● EXERCISE OBJECTIVE: Each entry is to be reproduced verbatim, and images are to be omitted.

● DATASET RECORDS:
"""
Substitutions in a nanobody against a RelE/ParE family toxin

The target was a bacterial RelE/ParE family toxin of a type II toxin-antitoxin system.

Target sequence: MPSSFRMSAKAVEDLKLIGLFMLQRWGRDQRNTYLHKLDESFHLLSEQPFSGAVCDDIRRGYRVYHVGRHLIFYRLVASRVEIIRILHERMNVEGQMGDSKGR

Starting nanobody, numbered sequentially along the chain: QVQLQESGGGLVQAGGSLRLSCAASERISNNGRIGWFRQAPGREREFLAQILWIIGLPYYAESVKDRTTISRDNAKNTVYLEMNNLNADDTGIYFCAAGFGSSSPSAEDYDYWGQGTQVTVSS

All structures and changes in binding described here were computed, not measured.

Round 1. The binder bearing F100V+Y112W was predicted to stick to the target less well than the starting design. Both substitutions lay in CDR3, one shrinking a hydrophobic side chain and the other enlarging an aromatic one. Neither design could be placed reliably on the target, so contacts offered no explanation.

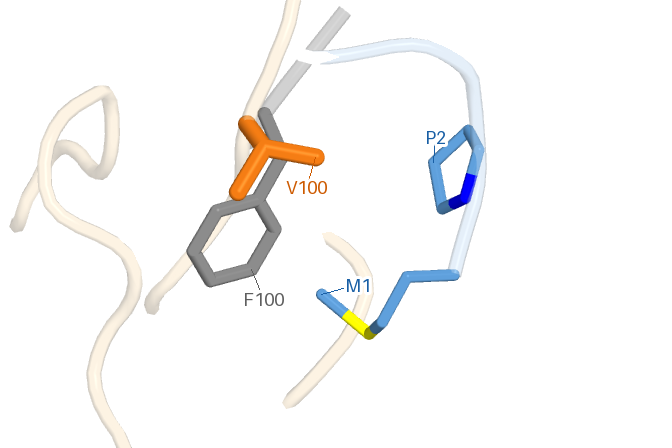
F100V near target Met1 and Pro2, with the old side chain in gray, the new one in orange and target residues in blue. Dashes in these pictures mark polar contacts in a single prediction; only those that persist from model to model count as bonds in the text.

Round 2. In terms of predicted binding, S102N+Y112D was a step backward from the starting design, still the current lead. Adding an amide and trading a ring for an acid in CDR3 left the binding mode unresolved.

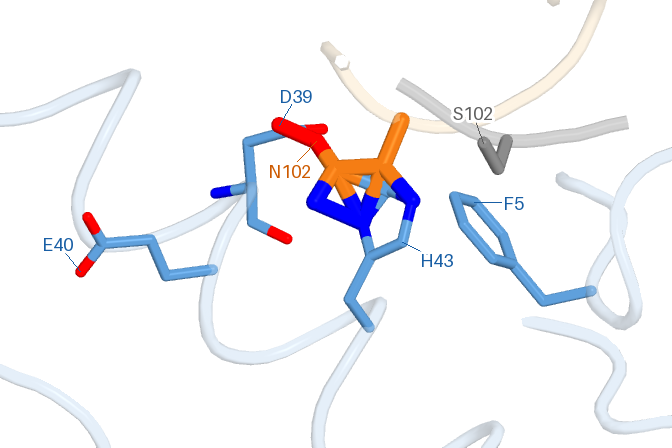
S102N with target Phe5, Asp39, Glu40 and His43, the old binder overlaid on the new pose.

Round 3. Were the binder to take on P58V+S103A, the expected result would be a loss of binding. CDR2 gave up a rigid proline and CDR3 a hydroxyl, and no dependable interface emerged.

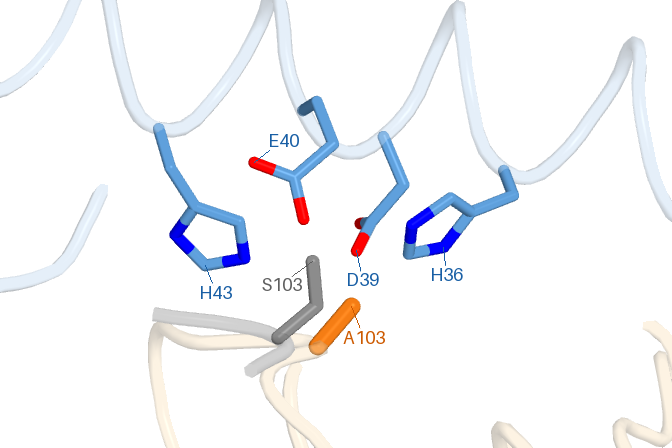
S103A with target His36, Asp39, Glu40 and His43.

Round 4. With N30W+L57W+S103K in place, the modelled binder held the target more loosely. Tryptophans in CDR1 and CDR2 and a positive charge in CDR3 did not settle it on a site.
"""
● RESULT OF THIS TASK:
Substitutions in a nanobody against a RelE/ParE family toxin

The target was a bacterial RelE/ParE family toxin of a type II toxin-antitoxin system.

Target sequence: MPSSFRMSAKAVEDLKLIGLFMLQRWGRDQRNTYLHKLDESFHLLSEQPFSGAVCDDIRRGYRVYHVGRHLIFYRLVASRVEIIRILHERMNVEGQMGDSKGR

Starting nanobody, numbered sequentially along the chain: QVQLQESGGGLVQAGGSLRLSCAASERISNNGRIGWFRQAPGREREFLAQILWIIGLPYYAESVKDRTTISRDNAKNTVYLEMNNLNADDTGIYFCAAGFGSSSPSAEDYDYWGQGTQVTVSS

All structures and changes in binding described here were computed, not measured.

Round 1. The binder bearing F100V+Y112W was predicted to stick to the target less well than the starting design. Both substitutions lay in CDR3, one shrinking a hydrophobic side chain and the other enlarging an aromatic one. Neither design could be placed reliably on the target, so contacts offered no explanation.

F100V near target Met1 and Pro2, with the old side chain in gray, the new one in orange and target residues in blue. Dashes in these pictures mark polar contacts in a single prediction; only those that persist from model to model count as bonds in the text.

Round 2. In terms of predicted binding, S102N+Y112D was a step backward from the starting design, still the current lead. Adding an amide and trading a ring for an acid in CDR3 left the binding mode unresolved.

S102N with target Phe5, Asp39, Glu40 and His43, the old binder overlaid on the new pose.

Round 3. Were the binder to take on P58V+S103A, the expected result would be a loss of binding. CDR2 gave up a rigid proline and CDR3 a hydroxyl, and no dependable interface emerged.

S103A with target His36, Asp39, Glu40 and His43.

Round 4. With N30W+L57W+S103K in place, the modelled binder held the target more loosely. Tryptophans in CDR1 and CDR2 and a positive charge in CDR3 did not settle it on a site.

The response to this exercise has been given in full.